There is an ongoing struggle to meet the needs of diverse learners.  Teachers continually search for methods of creating enriching and stimulating learning environments and experiences for children. Closing the achievement gap is a priority. However, educational reforms tend toward providing greater constraints on teachers and classrooms by using rote practices and standardized testing. Math and science education in particular, is taught in a rigid manner that restricts learners’ ability to solve problems and think critically.  As curricula and assessments become more standardized, teachers have fewer opportunities to develop project-based and interdisciplinary educational experiences for their students, even though current educational and psychological research points to these methods as ‘best practices’ for student learning and achievement. 

Our Values

In 1976, Columbia University Professor Mario Salvadori (1907-1997) took up a challenge from the New York Academy of Sciences to improve the teaching of math and science in our middle schools. Using the urban landscape of buildings, tunnels, and bridges, the Salvadori Center introduces teachers to the wonder, beauty, and logic of architecture and engineering, who then share it with their students.
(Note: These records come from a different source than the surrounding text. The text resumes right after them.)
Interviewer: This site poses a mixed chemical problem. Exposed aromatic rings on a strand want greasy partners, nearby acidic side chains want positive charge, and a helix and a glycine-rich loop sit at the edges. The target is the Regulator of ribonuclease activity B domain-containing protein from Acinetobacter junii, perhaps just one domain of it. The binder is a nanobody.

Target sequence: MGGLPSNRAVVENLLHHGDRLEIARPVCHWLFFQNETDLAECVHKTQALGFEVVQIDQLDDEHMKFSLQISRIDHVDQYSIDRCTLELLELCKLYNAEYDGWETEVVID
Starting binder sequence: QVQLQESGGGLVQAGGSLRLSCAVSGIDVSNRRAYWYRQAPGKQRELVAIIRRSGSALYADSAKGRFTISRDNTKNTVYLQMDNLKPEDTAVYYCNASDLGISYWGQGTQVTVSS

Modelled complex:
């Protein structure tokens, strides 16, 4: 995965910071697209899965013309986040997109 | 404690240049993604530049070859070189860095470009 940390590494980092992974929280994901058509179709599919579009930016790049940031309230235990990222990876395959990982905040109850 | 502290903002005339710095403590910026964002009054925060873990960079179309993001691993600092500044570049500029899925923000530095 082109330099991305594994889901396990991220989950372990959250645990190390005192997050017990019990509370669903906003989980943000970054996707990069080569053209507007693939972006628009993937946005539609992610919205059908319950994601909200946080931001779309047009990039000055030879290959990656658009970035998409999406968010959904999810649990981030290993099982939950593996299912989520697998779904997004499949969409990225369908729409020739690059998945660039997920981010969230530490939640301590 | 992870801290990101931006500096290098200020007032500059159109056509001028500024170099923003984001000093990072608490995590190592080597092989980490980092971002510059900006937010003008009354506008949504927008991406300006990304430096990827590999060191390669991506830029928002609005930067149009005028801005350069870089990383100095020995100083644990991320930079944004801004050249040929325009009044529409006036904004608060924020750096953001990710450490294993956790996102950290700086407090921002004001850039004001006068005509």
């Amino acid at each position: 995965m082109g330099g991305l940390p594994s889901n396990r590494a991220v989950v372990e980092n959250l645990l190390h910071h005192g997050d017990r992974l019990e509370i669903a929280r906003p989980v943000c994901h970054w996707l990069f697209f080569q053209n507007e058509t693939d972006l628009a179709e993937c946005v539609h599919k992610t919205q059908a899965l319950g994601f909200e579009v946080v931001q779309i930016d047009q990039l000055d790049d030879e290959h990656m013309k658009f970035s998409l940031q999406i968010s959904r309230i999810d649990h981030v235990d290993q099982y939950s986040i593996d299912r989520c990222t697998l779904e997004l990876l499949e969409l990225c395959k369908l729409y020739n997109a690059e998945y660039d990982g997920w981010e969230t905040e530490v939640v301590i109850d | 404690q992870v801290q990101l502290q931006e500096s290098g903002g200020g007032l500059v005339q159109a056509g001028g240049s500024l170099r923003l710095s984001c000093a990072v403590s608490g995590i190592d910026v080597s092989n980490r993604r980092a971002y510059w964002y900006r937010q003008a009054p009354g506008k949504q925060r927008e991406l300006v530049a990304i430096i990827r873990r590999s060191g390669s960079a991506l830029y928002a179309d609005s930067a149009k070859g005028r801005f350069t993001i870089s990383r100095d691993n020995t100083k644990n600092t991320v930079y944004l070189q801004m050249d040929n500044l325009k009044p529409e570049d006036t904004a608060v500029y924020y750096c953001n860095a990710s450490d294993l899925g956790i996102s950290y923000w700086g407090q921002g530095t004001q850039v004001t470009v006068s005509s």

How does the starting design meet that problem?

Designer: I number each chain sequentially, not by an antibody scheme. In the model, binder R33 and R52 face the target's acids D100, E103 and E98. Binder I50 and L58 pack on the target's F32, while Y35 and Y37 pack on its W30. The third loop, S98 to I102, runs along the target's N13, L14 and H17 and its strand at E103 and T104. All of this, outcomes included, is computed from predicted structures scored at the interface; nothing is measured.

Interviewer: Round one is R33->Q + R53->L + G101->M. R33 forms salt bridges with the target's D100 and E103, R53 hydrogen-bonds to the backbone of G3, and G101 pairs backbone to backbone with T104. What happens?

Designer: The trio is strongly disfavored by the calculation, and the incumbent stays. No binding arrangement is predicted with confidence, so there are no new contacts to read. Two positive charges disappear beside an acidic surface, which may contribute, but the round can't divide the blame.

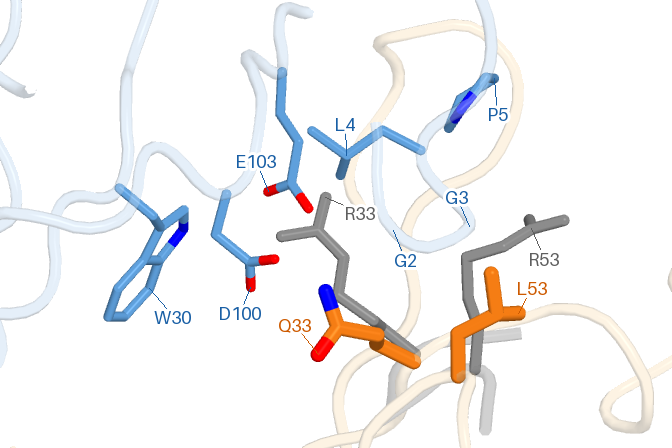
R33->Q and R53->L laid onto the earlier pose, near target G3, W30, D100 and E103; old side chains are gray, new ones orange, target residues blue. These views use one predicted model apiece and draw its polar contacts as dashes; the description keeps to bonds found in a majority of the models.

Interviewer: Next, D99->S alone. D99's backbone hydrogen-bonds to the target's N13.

We provide professional development for teachers and project-based learning experiences for students to master the mathematics, science, art, language, social studies, and technology embedded in our built environment.

Today, the Salvadori Center sees itself as an organization that transforms teaching and learning.

  • We believe that teachers are facilitators of learning not just depositors of knowledge.
  • We acknowledge the value of mathematical and scientific literacy and strive to improve both by creating curriculum, modeling teaching, and empowering teachers to use the city as their classroom.
  • We seek to create a model of education that is relevant, challenging, hands-on/minds-on, and critical, that provides teachers with the autonomy and skills necessary to create environments where all children can learn.

 

Our Vision

The Salvadori Center offers educators and children a new way of conceiving education. We are committed to utilizing the built environment as a teaching tool, with the belief that it holds the knowledge individuals need to be informed, active citizens; implementing project-based, interdisciplinary, experiential education, thereby allowing learners to take an active role in their education; providing professional development for teachers in order to equip them with the tools to implement project-based learning in math, science and the humanities; .developing relevant integrated curricula in STEM fields (science, technology, engineering and math) to promote science and math literacy; using architecture, engineering and design as a gateway to project-based, interdisciplinary learning.

Our work with teachers promotes capacity building so that our educational practices are sustainable thereby creating an education that helps all learners expand their world view and experience of opportunity.